» Exercise directions
Your output should be the lines below from the one with "Colleague: They are" through the one with "Light-chain p.Asn33Phe near", copied exactly, pictures excluded.

» Provided data

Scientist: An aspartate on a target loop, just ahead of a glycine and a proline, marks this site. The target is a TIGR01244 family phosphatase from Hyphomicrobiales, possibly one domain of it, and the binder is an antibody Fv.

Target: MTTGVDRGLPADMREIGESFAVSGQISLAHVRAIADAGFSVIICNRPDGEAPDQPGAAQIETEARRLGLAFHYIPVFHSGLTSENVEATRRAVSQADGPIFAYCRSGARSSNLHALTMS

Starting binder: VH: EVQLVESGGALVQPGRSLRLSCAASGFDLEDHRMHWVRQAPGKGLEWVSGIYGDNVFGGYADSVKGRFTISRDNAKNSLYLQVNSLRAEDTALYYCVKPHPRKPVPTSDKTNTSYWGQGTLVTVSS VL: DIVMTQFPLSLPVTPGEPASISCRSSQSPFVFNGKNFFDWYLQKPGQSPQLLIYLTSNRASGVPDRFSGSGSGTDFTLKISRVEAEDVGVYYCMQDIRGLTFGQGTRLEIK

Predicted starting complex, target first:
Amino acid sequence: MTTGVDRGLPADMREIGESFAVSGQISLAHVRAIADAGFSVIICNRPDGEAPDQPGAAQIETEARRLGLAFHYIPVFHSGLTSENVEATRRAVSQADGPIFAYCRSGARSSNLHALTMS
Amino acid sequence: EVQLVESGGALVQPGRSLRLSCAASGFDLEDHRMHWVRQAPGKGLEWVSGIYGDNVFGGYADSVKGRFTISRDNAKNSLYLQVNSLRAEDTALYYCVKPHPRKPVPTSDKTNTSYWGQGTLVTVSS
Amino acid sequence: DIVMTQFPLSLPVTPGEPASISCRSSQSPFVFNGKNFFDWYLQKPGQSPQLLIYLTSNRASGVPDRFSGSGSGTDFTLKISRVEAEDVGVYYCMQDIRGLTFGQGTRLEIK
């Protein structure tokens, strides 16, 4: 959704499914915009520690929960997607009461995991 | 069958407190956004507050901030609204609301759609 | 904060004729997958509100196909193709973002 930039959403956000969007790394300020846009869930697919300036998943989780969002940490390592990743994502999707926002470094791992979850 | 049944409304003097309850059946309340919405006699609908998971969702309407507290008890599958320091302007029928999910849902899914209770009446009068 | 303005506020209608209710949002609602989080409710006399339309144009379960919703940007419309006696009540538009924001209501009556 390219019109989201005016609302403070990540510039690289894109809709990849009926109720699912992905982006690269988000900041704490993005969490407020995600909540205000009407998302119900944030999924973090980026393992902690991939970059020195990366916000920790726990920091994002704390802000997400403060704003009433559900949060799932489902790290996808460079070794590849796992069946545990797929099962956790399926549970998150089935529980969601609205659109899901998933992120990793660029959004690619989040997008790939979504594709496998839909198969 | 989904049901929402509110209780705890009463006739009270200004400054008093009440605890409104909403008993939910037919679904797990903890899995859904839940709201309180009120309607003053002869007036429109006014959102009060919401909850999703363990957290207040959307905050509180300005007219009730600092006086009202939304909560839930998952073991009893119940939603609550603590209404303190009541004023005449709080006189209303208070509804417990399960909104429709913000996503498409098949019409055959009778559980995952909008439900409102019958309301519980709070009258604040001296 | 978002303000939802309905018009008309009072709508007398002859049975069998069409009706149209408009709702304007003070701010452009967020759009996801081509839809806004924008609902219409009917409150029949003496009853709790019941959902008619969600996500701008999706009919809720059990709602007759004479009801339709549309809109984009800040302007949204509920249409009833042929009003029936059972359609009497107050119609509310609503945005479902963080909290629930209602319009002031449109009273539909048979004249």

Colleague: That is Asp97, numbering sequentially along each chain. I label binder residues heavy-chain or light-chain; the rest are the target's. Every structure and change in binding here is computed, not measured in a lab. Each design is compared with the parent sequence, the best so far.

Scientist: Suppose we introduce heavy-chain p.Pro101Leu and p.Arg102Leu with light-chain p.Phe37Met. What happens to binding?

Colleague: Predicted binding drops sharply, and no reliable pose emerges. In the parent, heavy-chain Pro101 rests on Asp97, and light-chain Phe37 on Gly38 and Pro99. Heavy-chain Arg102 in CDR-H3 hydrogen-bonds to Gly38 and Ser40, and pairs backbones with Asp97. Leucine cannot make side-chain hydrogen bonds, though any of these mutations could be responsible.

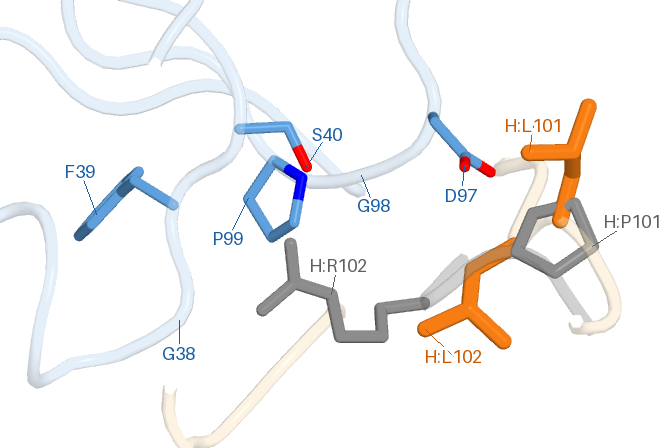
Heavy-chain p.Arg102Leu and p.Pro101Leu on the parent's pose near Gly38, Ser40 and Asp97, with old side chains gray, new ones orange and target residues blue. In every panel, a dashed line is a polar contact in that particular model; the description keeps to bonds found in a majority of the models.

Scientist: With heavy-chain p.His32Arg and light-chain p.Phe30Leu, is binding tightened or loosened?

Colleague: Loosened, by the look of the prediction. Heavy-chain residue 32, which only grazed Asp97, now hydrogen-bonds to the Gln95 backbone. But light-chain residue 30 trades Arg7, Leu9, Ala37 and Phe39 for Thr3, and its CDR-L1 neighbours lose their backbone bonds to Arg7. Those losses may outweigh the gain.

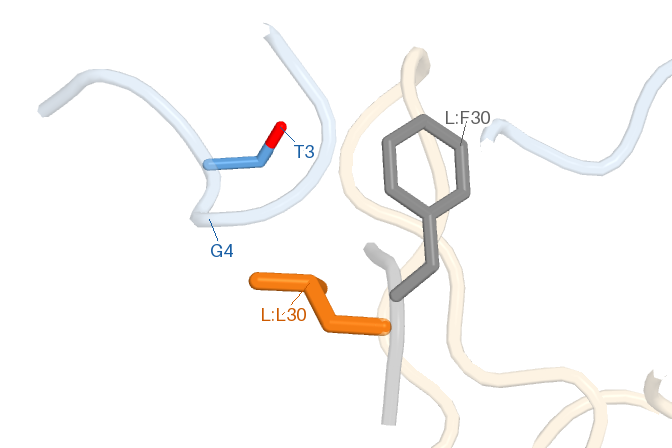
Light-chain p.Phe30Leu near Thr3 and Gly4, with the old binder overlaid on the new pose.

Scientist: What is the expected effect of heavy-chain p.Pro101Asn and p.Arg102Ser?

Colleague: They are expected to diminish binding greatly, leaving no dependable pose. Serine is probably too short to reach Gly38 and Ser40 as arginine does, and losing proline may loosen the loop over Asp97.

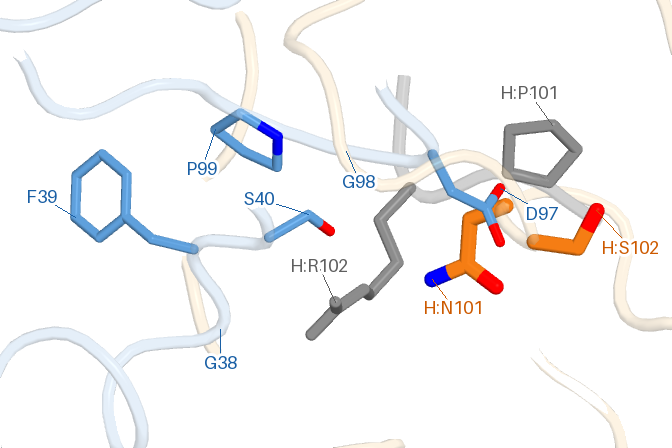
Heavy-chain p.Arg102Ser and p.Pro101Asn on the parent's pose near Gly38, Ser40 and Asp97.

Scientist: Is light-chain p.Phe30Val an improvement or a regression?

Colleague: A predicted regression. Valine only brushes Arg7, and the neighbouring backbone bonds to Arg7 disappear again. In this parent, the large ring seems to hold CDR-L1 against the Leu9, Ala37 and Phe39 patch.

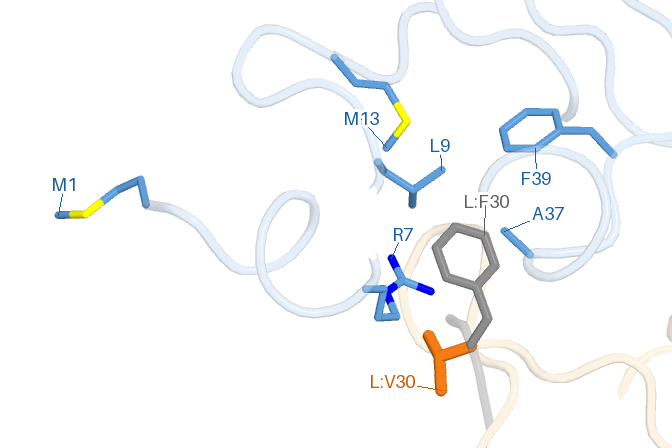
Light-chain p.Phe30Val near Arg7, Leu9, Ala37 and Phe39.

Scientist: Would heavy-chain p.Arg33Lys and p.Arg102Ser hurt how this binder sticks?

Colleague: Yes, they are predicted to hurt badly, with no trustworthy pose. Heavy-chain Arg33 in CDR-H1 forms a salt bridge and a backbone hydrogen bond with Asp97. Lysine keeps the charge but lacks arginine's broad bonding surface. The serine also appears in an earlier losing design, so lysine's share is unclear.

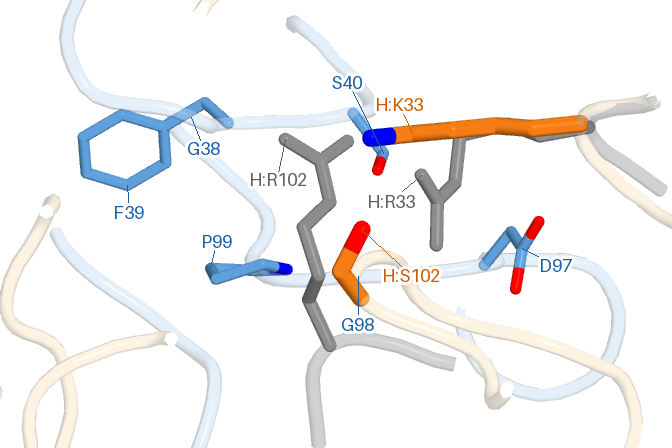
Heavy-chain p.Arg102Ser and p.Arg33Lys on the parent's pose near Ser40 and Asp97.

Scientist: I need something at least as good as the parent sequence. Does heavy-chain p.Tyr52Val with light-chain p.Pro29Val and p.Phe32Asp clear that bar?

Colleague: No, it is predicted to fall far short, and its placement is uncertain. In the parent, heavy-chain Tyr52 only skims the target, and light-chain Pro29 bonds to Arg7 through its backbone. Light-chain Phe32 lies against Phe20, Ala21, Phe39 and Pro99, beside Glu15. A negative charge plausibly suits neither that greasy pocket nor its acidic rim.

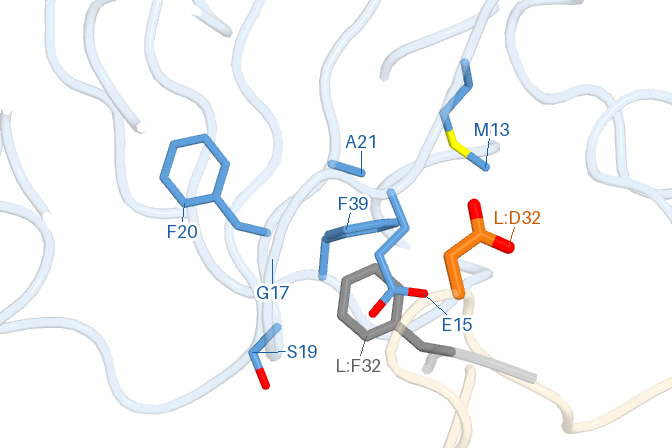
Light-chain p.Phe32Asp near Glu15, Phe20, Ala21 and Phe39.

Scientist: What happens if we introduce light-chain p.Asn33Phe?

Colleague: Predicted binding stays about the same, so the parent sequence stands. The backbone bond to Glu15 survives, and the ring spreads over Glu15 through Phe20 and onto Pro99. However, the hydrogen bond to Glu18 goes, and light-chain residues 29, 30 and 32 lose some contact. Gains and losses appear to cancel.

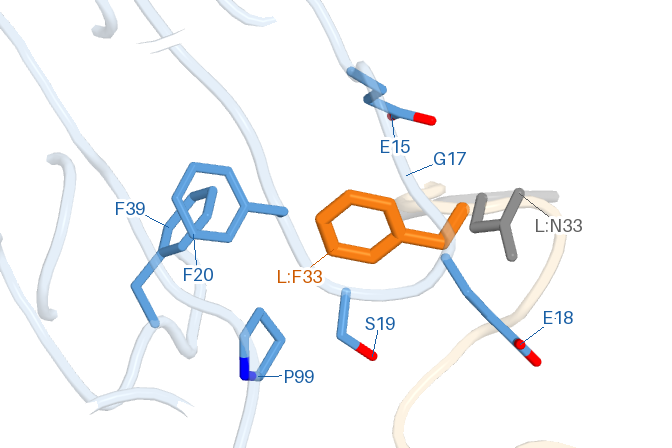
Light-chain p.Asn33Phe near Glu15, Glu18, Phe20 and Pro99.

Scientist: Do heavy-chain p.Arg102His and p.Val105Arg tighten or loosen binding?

» Response below
Colleague: They are expected to diminish binding greatly, leaving no dependable pose. Serine is probably too short to reach Gly38 and Ser40 as arginine does, and losing proline may loosen the loop over Asp97.

Heavy-chain p.Arg102Ser and p.Pro101Asn on the parent's pose near Gly38, Ser40 and Asp97.

Scientist: Is light-chain p.Phe30Val an improvement or a regression?

Colleague: A predicted regression. Valine only brushes Arg7, and the neighbouring backbone bonds to Arg7 disappear again. In this parent, the large ring seems to hold CDR-L1 against the Leu9, Ala37 and Phe39 patch.

Light-chain p.Phe30Val near Arg7, Leu9, Ala37 and Phe39.

Scientist: Would heavy-chain p.Arg33Lys and p.Arg102Ser hurt how this binder sticks?

Colleague: Yes, they are predicted to hurt badly, with no trustworthy pose. Heavy-chain Arg33 in CDR-H1 forms a salt bridge and a backbone hydrogen bond with Asp97. Lysine keeps the charge but lacks arginine's broad bonding surface. The serine also appears in an earlier losing design, so lysine's share is unclear.

Heavy-chain p.Arg102Ser and p.Arg33Lys on the parent's pose near Ser40 and Asp97.

Scientist: I need something at least as good as the parent sequence. Does heavy-chain p.Tyr52Val with light-chain p.Pro29Val and p.Phe32Asp clear that bar?

Colleague: No, it is predicted to fall far short, and its placement is uncertain. In the parent, heavy-chain Tyr52 only skims the target, and light-chain Pro29 bonds to Arg7 through its backbone. Light-chain Phe32 lies against Phe20, Ala21, Phe39 and Pro99, beside Glu15. A negative charge plausibly suits neither that greasy pocket nor its acidic rim.

Light-chain p.Phe32Asp near Glu15, Phe20, Ala21 and Phe39.

Scientist: What happens if we introduce light-chain p.Asn33Phe?

Colleague: Predicted binding stays about the same, so the parent sequence stands. The backbone bond to Glu15 survives, and the ring spreads over Glu15 through Phe20 and onto Pro99. However, the hydrogen bond to Glu18 goes, and light-chain residues 29, 30 and 32 lose some contact. Gains and losses appear to cancel.

Light-chain p.Asn33Phe near Glu15, Glu18, Phe20 and Pro99.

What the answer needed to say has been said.